About this task
In the data below, which lines hold the word "from"? Copy them.

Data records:
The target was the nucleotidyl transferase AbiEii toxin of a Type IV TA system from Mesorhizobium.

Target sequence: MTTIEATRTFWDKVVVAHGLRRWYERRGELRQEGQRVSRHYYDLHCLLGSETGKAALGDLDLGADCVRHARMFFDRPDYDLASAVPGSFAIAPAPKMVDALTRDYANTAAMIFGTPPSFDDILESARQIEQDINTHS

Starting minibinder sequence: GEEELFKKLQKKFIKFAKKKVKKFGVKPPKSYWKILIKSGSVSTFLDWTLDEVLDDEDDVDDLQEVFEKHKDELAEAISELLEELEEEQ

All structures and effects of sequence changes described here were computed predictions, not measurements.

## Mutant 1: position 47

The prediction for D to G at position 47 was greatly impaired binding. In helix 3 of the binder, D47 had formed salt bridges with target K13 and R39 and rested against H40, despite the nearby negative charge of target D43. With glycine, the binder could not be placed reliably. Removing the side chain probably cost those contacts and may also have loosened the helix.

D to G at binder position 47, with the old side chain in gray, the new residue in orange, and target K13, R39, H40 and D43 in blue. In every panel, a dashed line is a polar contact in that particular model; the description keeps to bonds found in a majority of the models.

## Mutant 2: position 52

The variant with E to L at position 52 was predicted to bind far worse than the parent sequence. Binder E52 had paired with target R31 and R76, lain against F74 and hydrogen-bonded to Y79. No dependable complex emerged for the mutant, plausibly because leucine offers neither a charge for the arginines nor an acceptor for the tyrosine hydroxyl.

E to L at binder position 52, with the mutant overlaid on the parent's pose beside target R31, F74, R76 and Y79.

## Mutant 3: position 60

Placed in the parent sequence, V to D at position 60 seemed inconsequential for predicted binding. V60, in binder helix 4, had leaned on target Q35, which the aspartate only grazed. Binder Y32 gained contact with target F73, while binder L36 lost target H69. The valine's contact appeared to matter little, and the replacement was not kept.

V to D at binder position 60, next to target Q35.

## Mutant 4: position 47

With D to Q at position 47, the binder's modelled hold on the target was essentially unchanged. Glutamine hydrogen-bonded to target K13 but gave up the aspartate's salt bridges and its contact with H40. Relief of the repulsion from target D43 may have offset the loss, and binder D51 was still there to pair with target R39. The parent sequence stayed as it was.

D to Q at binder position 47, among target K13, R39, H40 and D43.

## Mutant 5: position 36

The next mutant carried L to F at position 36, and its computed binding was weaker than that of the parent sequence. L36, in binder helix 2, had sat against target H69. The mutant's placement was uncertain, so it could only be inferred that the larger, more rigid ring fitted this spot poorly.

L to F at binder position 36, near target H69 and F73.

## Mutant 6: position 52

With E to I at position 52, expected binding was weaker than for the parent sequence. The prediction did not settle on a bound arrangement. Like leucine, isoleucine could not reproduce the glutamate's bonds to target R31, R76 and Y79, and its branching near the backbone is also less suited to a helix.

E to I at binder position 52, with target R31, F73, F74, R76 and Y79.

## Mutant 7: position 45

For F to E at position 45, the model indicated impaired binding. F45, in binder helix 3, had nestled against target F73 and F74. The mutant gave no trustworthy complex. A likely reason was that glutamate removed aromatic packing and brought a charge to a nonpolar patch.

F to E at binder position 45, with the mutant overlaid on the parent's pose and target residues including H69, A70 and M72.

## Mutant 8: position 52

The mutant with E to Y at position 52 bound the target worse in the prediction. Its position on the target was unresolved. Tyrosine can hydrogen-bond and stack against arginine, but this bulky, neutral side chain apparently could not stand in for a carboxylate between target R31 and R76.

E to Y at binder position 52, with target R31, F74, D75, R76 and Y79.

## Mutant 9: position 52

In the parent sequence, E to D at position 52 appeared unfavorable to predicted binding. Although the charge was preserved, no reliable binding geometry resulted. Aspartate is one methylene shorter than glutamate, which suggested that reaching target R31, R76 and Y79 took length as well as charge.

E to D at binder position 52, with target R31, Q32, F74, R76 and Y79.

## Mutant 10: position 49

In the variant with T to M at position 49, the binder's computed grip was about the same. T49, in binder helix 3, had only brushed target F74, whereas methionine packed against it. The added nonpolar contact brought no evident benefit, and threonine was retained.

The completed task
The target was the nucleotidyl transferase AbiEii toxin of a Type IV TA system from Mesorhizobium.
With D to Q at position 47, the binder's modelled hold on the target was essentially unchanged. Glutamine hydrogen-bonded to target K13 but gave up the aspartate's salt bridges and its contact with H40. Relief of the repulsion from target D43 may have offset the loss, and binder D51 was still there to pair with target R39. The parent sequence stayed as it was.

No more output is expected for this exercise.